• _TASK DETAILS_
Each line of the records must appear in your answer exactly, with no pictures.

• _DATA FOR THE TASK_
|---|

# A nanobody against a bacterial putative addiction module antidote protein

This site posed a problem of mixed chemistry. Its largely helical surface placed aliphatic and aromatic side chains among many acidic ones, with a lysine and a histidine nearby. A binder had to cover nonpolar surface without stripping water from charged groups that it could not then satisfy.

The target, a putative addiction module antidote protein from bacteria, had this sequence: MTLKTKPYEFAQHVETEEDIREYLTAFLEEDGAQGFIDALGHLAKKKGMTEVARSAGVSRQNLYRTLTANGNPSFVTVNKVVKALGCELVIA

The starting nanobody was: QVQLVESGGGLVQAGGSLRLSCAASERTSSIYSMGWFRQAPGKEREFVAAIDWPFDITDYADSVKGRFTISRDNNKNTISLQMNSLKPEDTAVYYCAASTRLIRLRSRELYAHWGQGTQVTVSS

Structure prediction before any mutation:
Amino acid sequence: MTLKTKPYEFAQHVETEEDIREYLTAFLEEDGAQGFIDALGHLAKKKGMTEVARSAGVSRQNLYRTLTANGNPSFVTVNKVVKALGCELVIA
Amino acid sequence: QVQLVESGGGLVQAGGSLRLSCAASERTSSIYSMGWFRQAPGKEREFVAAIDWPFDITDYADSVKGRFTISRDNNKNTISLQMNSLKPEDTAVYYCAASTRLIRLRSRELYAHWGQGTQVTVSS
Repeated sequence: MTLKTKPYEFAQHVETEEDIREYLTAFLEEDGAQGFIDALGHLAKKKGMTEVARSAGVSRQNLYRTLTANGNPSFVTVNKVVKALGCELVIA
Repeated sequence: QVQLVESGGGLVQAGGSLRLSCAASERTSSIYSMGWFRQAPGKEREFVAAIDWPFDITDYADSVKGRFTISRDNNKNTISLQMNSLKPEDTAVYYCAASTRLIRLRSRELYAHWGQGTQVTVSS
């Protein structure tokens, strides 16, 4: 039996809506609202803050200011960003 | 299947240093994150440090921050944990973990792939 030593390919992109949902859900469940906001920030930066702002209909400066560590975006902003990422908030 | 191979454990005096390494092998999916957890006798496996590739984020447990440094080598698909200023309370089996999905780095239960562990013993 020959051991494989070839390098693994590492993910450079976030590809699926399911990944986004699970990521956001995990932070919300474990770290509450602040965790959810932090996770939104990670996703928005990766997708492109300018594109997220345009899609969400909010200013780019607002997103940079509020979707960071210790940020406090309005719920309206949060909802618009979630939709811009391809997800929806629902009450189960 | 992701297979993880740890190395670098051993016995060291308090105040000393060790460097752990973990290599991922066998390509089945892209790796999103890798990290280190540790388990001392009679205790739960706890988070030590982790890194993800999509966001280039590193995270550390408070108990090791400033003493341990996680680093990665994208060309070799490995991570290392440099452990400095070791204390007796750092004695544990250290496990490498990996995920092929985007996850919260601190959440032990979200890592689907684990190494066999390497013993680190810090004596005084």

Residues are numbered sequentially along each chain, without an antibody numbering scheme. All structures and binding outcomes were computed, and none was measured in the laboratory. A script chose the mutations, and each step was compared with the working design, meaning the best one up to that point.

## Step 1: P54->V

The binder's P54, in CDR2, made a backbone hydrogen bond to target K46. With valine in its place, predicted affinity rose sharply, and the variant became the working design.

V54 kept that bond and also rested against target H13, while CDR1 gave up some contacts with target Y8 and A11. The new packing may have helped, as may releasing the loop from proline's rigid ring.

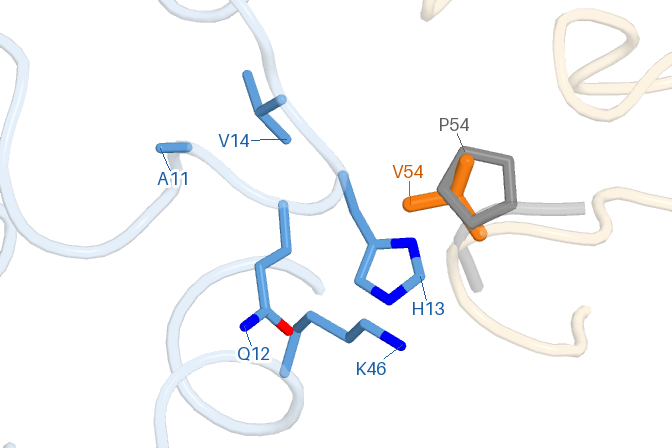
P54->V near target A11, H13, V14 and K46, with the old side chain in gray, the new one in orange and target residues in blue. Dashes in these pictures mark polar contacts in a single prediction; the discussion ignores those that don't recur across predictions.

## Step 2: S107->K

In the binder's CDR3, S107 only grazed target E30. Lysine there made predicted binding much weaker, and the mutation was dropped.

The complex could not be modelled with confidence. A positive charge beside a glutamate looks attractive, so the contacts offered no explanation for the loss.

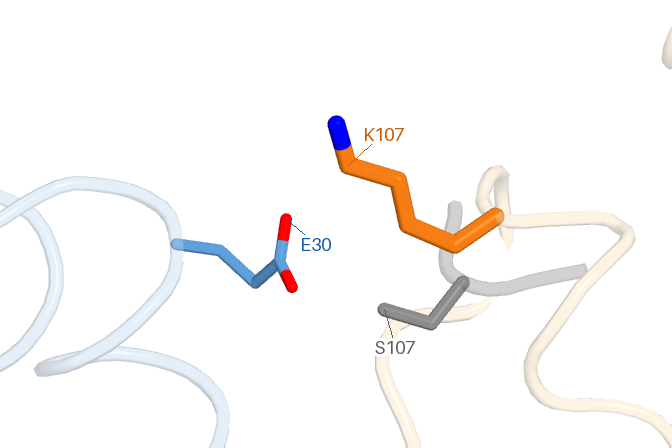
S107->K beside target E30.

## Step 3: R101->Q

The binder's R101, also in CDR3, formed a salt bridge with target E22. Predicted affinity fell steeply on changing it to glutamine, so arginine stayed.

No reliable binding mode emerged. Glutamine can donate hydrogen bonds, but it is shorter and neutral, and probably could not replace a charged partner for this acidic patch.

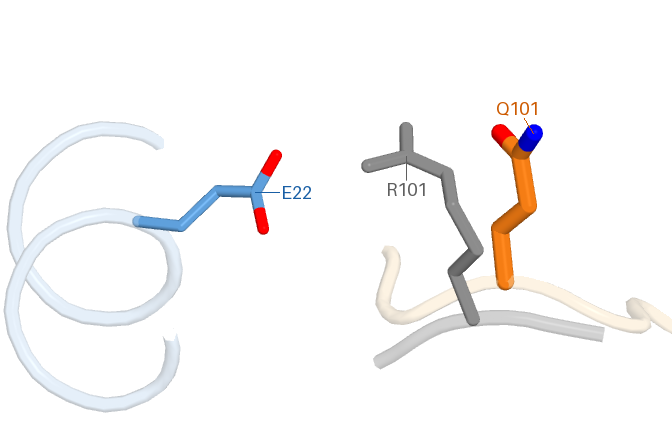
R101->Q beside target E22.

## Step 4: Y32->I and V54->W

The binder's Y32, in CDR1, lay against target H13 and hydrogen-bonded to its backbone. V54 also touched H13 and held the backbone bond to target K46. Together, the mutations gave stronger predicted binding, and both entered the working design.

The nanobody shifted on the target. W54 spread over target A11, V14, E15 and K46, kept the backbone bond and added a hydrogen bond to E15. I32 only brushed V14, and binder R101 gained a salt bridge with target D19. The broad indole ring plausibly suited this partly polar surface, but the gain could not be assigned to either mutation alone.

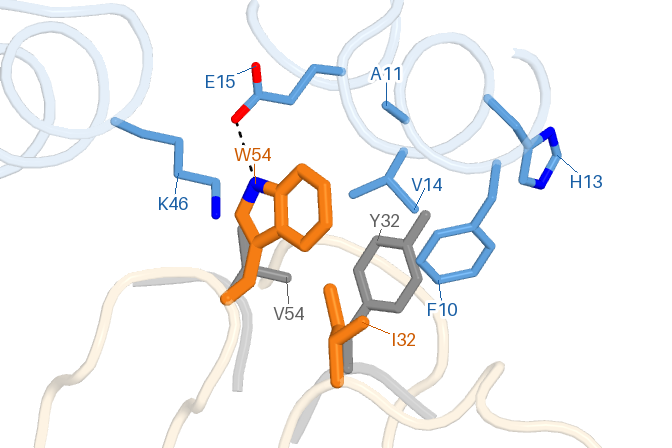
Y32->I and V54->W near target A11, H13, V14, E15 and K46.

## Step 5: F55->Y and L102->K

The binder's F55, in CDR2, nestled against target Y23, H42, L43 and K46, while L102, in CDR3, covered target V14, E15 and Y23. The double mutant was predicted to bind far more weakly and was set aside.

|---|

• _RESPONSE AREA_
# A nanobody against a bacterial putative addiction module antidote protein

This site posed a problem of mixed chemistry. Its largely helical surface placed aliphatic and aromatic side chains among many acidic ones, with a lysine and a histidine nearby. A binder had to cover nonpolar surface without stripping water from charged groups that it could not then satisfy.

The target, a putative addiction module antidote protein from bacteria, had this sequence: MTLKTKPYEFAQHVETEEDIREYLTAFLEEDGAQGFIDALGHLAKKKGMTEVARSAGVSRQNLYRTLTANGNPSFVTVNKVVKALGCELVIA

The starting nanobody was: QVQLVESGGGLVQAGGSLRLSCAASERTSSIYSMGWFRQAPGKEREFVAAIDWPFDITDYADSVKGRFTISRDNNKNTISLQMNSLKPEDTAVYYCAASTRLIRLRSRELYAHWGQGTQVTVSS

Structure prediction before any mutation:
Amino acid sequence: MTLKTKPYEFAQHVETEEDIREYLTAFLEEDGAQGFIDALGHLAKKKGMTEVARSAGVSRQNLYRTLTANGNPSFVTVNKVVKALGCELVIA
Amino acid sequence: QVQLVESGGGLVQAGGSLRLSCAASERTSSIYSMGWFRQAPGKEREFVAAIDWPFDITDYADSVKGRFTISRDNNKNTISLQMNSLKPEDTAVYYCAASTRLIRLRSRELYAHWGQGTQVTVSS
Repeated sequence: MTLKTKPYEFAQHVETEEDIREYLTAFLEEDGAQGFIDALGHLAKKKGMTEVARSAGVSRQNLYRTLTANGNPSFVTVNKVVKALGCELVIA
Repeated sequence: QVQLVESGGGLVQAGGSLRLSCAASERTSSIYSMGWFRQAPGKEREFVAAIDWPFDITDYADSVKGRFTISRDNNKNTISLQMNSLKPEDTAVYYCAASTRLIRLRSRELYAHWGQGTQVTVSS
């Protein structure tokens, strides 16, 4: 039996809506609202803050200011960003 | 299947240093994150440090921050944990973990792939 030593390919992109949902859900469940906001920030930066702002209909400066560590975006902003990422908030 | 191979454990005096390494092998999916957890006798496996590739984020447990440094080598698909200023309370089996999905780095239960562990013993 020959051991494989070839390098693994590492993910450079976030590809699926399911990944986004699970990521956001995990932070919300474990770290509450602040965790959810932090996770939104990670996703928005990766997708492109300018594109997220345009899609969400909010200013780019607002997103940079509020979707960071210790940020406090309005719920309206949060909802618009979630939709811009391809997800929806629902009450189960 | 992701297979993880740890190395670098051993016995060291308090105040000393060790460097752990973990290599991922066998390509089945892209790796999103890798990290280190540790388990001392009679205790739960706890988070030590982790890194993800999509966001280039590193995270550390408070108990090791400033003493341990996680680093990665994208060309070799490995991570290392440099452990400095070791204390007796750092004695544990250290496990490498990996995920092929985007996850919260601190959440032990979200890592689907684990190494066999390497013993680190810090004596005084």

Residues are numbered sequentially along each chain, without an antibody numbering scheme. All structures and binding outcomes were computed, and none was measured in the laboratory. A script chose the mutations, and each step was compared with the working design, meaning the best one up to that point.

## Step 1: P54->V

The binder's P54, in CDR2, made a backbone hydrogen bond to target K46. With valine in its place, predicted affinity rose sharply, and the variant became the working design.

V54 kept that bond and also rested against target H13, while CDR1 gave up some contacts with target Y8 and A11. The new packing may have helped, as may releasing the loop from proline's rigid ring.

P54->V near target A11, H13, V14 and K46, with the old side chain in gray, the new one in orange and target residues in blue. Dashes in these pictures mark polar contacts in a single prediction; the discussion ignores those that don't recur across predictions.

## Step 2: S107->K

In the binder's CDR3, S107 only grazed target E30. Lysine there made predicted binding much weaker, and the mutation was dropped.

The complex could not be modelled with confidence. A positive charge beside a glutamate looks attractive, so the contacts offered no explanation for the loss.

S107->K beside target E30.

## Step 3: R101->Q

The binder's R101, also in CDR3, formed a salt bridge with target E22. Predicted affinity fell steeply on changing it to glutamine, so arginine stayed.

No reliable binding mode emerged. Glutamine can donate hydrogen bonds, but it is shorter and neutral, and probably could not replace a charged partner for this acidic patch.

R101->Q beside target E22.

## Step 4: Y32->I and V54->W

The binder's Y32, in CDR1, lay against target H13 and hydrogen-bonded to its backbone. V54 also touched H13 and held the backbone bond to target K46. Together, the mutations gave stronger predicted binding, and both entered the working design.

The nanobody shifted on the target. W54 spread over target A11, V14, E15 and K46, kept the backbone bond and added a hydrogen bond to E15. I32 only brushed V14, and binder R101 gained a salt bridge with target D19. The broad indole ring plausibly suited this partly polar surface, but the gain could not be assigned to either mutation alone.

Y32->I and V54->W near target A11, H13, V14, E15 and K46.

## Step 5: F55->Y and L102->K

The binder's F55, in CDR2, nestled against target Y23, H42, L43 and K46, while L102, in CDR3, covered target V14, E15 and Y23. The double mutant was predicted to bind far more weakly and was set aside.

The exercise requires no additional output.